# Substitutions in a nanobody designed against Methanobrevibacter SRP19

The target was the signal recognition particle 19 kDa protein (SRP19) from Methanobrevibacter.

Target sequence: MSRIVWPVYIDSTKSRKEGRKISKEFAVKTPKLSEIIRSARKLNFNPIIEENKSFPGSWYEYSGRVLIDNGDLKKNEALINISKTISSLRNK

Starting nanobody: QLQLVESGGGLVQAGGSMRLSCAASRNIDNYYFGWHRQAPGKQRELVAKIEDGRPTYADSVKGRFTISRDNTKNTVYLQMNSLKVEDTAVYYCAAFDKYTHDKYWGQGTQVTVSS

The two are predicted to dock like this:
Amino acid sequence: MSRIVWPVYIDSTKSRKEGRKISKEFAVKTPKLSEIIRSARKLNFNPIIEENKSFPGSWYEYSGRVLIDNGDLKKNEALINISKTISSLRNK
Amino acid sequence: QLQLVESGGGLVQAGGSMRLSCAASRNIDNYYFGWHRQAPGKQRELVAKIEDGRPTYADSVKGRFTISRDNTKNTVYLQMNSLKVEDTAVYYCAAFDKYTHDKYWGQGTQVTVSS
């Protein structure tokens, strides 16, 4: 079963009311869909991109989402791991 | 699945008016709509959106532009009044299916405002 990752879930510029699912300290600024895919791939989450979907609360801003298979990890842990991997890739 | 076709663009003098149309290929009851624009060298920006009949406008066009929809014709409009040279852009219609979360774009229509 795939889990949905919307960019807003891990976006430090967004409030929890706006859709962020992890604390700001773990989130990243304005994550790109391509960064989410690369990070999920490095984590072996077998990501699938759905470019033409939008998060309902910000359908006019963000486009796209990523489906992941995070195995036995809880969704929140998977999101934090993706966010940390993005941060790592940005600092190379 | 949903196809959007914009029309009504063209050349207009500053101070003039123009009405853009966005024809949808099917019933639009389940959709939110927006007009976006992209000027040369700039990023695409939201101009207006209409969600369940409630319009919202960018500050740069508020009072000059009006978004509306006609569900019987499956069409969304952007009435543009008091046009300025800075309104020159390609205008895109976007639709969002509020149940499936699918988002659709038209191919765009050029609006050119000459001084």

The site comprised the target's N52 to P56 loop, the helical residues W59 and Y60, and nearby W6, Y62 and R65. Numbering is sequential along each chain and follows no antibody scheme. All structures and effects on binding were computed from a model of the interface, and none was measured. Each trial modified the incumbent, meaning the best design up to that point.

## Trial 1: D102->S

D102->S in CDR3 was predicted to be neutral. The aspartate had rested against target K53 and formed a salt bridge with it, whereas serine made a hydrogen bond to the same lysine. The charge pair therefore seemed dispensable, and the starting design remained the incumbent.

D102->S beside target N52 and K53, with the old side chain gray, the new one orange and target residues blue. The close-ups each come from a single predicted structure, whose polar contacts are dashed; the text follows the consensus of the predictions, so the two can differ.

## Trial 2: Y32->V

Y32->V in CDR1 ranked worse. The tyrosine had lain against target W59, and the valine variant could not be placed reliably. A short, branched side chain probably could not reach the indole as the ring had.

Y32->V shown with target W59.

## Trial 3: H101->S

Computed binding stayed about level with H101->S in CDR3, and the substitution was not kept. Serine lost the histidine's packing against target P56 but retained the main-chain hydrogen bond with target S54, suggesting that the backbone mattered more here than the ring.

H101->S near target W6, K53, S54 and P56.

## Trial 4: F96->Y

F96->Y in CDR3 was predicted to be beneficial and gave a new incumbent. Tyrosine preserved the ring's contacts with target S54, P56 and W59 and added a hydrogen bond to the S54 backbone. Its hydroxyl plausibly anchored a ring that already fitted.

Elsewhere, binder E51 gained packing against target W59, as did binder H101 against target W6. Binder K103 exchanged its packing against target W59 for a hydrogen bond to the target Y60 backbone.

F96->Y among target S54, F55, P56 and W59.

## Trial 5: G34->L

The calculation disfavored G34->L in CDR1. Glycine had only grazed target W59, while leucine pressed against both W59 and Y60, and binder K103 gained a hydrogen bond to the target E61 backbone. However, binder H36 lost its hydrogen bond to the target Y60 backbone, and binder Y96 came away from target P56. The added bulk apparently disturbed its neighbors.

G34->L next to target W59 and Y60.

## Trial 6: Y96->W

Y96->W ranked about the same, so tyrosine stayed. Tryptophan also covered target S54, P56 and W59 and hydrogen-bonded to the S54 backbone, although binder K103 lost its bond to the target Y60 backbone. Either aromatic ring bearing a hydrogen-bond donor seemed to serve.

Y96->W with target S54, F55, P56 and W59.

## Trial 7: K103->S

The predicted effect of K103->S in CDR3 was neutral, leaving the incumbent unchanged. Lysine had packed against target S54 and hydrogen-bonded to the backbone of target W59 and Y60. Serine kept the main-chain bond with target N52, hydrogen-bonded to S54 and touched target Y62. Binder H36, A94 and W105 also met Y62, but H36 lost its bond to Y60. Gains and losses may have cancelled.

■ ■ ■ ■

### Work task:
The complete material above is to be retyped word for word.

### Task response:
# Substitutions in a nanobody designed against Methanobrevibacter SRP19

The target was the signal recognition particle 19 kDa protein (SRP19) from Methanobrevibacter.

Target sequence: MSRIVWPVYIDSTKSRKEGRKISKEFAVKTPKLSEIIRSARKLNFNPIIEENKSFPGSWYEYSGRVLIDNGDLKKNEALINISKTISSLRNK

Starting nanobody: QLQLVESGGGLVQAGGSMRLSCAASRNIDNYYFGWHRQAPGKQRELVAKIEDGRPTYADSVKGRFTISRDNTKNTVYLQMNSLKVEDTAVYYCAAFDKYTHDKYWGQGTQVTVSS

The two are predicted to dock like this:
Amino acid sequence: MSRIVWPVYIDSTKSRKEGRKISKEFAVKTPKLSEIIRSARKLNFNPIIEENKSFPGSWYEYSGRVLIDNGDLKKNEALINISKTISSLRNK
Amino acid sequence: QLQLVESGGGLVQAGGSMRLSCAASRNIDNYYFGWHRQAPGKQRELVAKIEDGRPTYADSVKGRFTISRDNTKNTVYLQMNSLKVEDTAVYYCAAFDKYTHDKYWGQGTQVTVSS
């Protein structure tokens, strides 16, 4: 079963009311869909991109989402791991 | 699945008016709509959106532009009044299916405002 990752879930510029699912300290600024895919791939989450979907609360801003298979990890842990991997890739 | 076709663009003098149309290929009851624009060298920006009949406008066009929809014709409009040279852009219609979360774009229509 795939889990949905919307960019807003891990976006430090967004409030929890706006859709962020992890604390700001773990989130990243304005994550790109391509960064989410690369990070999920490095984590072996077998990501699938759905470019033409939008998060309902910000359908006019963000486009796209990523489906992941995070195995036995809880969704929140998977999101934090993706966010940390993005941060790592940005600092190379 | 949903196809959007914009029309009504063209050349207009500053101070003039123009009405853009966005024809949808099917019933639009389940959709939110927006007009976006992209000027040369700039990023695409939201101009207006209409969600369940409630319009919202960018500050740069508020009072000059009006978004509306006609569900019987499956069409969304952007009435543009008091046009300025800075309104020159390609205008895109976007639709969002509020149940499936699918988002659709038209191919765009050029609006050119000459001084």

The site comprised the target's N52 to P56 loop, the helical residues W59 and Y60, and nearby W6, Y62 and R65. Numbering is sequential along each chain and follows no antibody scheme. All structures and effects on binding were computed from a model of the interface, and none was measured. Each trial modified the incumbent, meaning the best design up to that point.

## Trial 1: D102->S

D102->S in CDR3 was predicted to be neutral. The aspartate had rested against target K53 and formed a salt bridge with it, whereas serine made a hydrogen bond to the same lysine. The charge pair therefore seemed dispensable, and the starting design remained the incumbent.

D102->S beside target N52 and K53, with the old side chain gray, the new one orange and target residues blue. The close-ups each come from a single predicted structure, whose polar contacts are dashed; the text follows the consensus of the predictions, so the two can differ.

## Trial 2: Y32->V

Y32->V in CDR1 ranked worse. The tyrosine had lain against target W59, and the valine variant could not be placed reliably. A short, branched side chain probably could not reach the indole as the ring had.

Y32->V shown with target W59.

## Trial 3: H101->S

Computed binding stayed about level with H101->S in CDR3, and the substitution was not kept. Serine lost the histidine's packing against target P56 but retained the main-chain hydrogen bond with target S54, suggesting that the backbone mattered more here than the ring.

H101->S near target W6, K53, S54 and P56.

## Trial 4: F96->Y

F96->Y in CDR3 was predicted to be beneficial and gave a new incumbent. Tyrosine preserved the ring's contacts with target S54, P56 and W59 and added a hydrogen bond to the S54 backbone. Its hydroxyl plausibly anchored a ring that already fitted.

Elsewhere, binder E51 gained packing against target W59, as did binder H101 against target W6. Binder K103 exchanged its packing against target W59 for a hydrogen bond to the target Y60 backbone.

F96->Y among target S54, F55, P56 and W59.

## Trial 5: G34->L

The calculation disfavored G34->L in CDR1. Glycine had only grazed target W59, while leucine pressed against both W59 and Y60, and binder K103 gained a hydrogen bond to the target E61 backbone. However, binder H36 lost its hydrogen bond to the target Y60 backbone, and binder Y96 came away from target P56. The added bulk apparently disturbed its neighbors.

G34->L next to target W59 and Y60.

## Trial 6: Y96->W

Y96->W ranked about the same, so tyrosine stayed. Tryptophan also covered target S54, P56 and W59 and hydrogen-bonded to the S54 backbone, although binder K103 lost its bond to the target Y60 backbone. Either aromatic ring bearing a hydrogen-bond donor seemed to serve.

Y96->W with target S54, F55, P56 and W59.

## Trial 7: K103->S

The predicted effect of K103->S in CDR3 was neutral, leaving the incumbent unchanged. Lysine had packed against target S54 and hydrogen-bonded to the backbone of target W59 and Y60. Serine kept the main-chain bond with target N52, hydrogen-bonded to S54 and touched target Y62. Binder H36, A94 and W105 also met Y62, but H36 lost its bond to Y60. Gains and losses may have cancelled.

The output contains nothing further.